The plane took off forty-five minutes late, but picked up time en route. Keeping her seatbelt fastened, Jana thought about Ed most of the trip. She was still thinking of Ed as she walked into the terminal and a small, heavyset woman in her early twenties accosted her. “Are you Miss Replansky?” she asked. “You look just like your photograph in our files. I’m Sharon, from Walker’s internship program. Steve Whitman’s busy with last-minute arrangements—he asked me to pick you up.”
/> Stopping at the Sheraton long enough to drop off her bags, Jana noticed the daisies on the dresser. “Start with ‘he loves me,’” the note said. “I have a feeling there’s always an even number of petals. All luck, all love.” So Ed remembered.
Her stories of pulling apart daisies at Yaddo might have inspired the note, but Ed had been looking for an excuse to buy her flowers as long as they’d known each other. He’d intended to give her a Christmas plant, but she’d stopped his hand on their way to the florist’s. “Don’t, please. It won’t live,” she’d insisted. No plants ever grew for her. She stared at the huge, cultivated petals of these daisies, so straight and sparkling they looked waxed—they would be awfully hard to kill in five days, and after she left no one had to know what became of them.
“Ed’s a thousand miles away,” she silently reminded herself. “If I’m going to make a good impression here, I’d better concentrate on being the artist again. I should be making small talk with Sharon, not thinking of Ed.”
“They started hanging the show yesterday,” Sharon explained as they headed for the museum. “Dave Phillips flew in from Chicago last night.” Richard Calpis, the other artist, would be arriving from San Francisco that evening.

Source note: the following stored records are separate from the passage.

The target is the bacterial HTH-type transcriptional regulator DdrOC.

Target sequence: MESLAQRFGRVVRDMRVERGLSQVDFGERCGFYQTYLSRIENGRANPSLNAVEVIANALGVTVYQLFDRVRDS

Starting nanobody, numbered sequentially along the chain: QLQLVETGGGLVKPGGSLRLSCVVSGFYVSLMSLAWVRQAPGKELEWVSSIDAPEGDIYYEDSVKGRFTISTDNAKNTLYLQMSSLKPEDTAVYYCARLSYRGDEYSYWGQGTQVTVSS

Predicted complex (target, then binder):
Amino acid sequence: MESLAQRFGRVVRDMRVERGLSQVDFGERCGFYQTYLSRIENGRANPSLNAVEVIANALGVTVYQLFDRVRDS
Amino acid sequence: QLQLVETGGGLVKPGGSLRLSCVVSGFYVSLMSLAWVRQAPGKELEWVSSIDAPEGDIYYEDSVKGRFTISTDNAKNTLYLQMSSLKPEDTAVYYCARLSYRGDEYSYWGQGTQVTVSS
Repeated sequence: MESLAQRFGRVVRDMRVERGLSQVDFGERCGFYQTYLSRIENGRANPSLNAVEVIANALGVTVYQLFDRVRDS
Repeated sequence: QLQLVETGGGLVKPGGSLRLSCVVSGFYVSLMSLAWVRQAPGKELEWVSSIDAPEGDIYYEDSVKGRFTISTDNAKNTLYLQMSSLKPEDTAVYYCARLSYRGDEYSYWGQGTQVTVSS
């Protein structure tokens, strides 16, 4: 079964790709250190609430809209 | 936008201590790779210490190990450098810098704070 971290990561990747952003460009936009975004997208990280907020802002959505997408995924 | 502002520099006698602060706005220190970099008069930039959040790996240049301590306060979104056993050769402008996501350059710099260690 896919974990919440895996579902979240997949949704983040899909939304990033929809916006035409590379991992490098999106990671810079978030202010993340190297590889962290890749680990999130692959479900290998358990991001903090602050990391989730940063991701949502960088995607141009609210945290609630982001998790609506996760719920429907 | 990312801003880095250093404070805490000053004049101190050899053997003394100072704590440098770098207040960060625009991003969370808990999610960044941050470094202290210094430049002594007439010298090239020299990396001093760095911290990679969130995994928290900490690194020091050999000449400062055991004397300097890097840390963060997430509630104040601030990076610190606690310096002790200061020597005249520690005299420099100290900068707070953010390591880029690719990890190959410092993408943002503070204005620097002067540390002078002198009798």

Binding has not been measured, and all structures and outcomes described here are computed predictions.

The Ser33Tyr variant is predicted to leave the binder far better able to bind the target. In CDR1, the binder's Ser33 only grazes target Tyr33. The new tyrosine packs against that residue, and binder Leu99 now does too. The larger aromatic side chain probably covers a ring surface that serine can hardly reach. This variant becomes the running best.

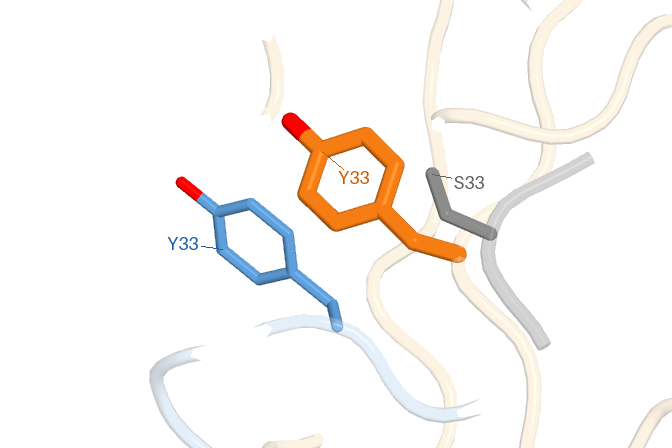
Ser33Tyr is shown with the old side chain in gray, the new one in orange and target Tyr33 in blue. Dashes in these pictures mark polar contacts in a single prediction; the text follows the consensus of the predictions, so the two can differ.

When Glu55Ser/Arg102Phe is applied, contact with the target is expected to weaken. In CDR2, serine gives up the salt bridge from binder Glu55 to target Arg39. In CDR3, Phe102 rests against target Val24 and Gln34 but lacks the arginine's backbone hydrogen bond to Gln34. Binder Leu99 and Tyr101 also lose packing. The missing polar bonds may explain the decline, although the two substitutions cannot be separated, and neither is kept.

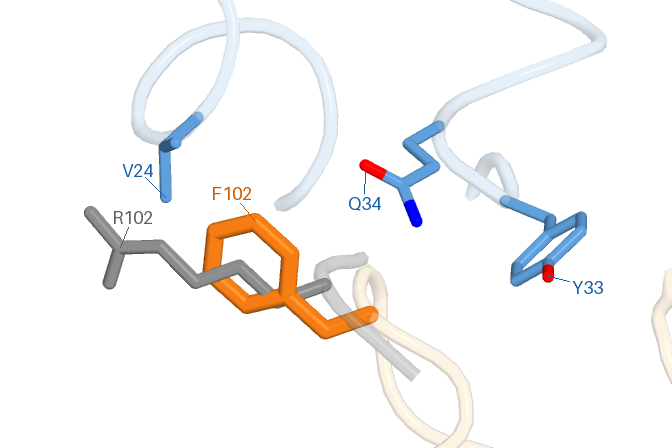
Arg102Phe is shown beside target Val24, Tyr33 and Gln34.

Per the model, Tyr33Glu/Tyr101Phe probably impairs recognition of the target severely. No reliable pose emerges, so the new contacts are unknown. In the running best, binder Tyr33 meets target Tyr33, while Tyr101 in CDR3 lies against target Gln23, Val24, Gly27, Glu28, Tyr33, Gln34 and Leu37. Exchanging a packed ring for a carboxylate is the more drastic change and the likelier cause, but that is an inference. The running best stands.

“Good,” Jana thought. “I wasn’t the first artist to arrive.” When she curated shows, one of the worst scenarios was an out-of-town artist who had nothing better to do than supervise the hanging. Flying in early was a mark of the amateur. She recalled her first one-woman show: Buffalo, 1972. The show opened on a Thursday. Instead of shipping the paintings, Jana rented a car and drove them up on Monday, then stayed in a hotel until after the opening. Five nights in the hotel, plus the car rental, cost nearly $500. In those days her rent was $185 a month, and some months she had difficulty scraping that much together. The money would be well spent if she could be certain her work was displayed correctly, she thought. But what did she do when she got to the gallery? Stood back and watched the paintings go up, feeling out of place and afraid to open her mouth. Those days were only laughable in retrospect.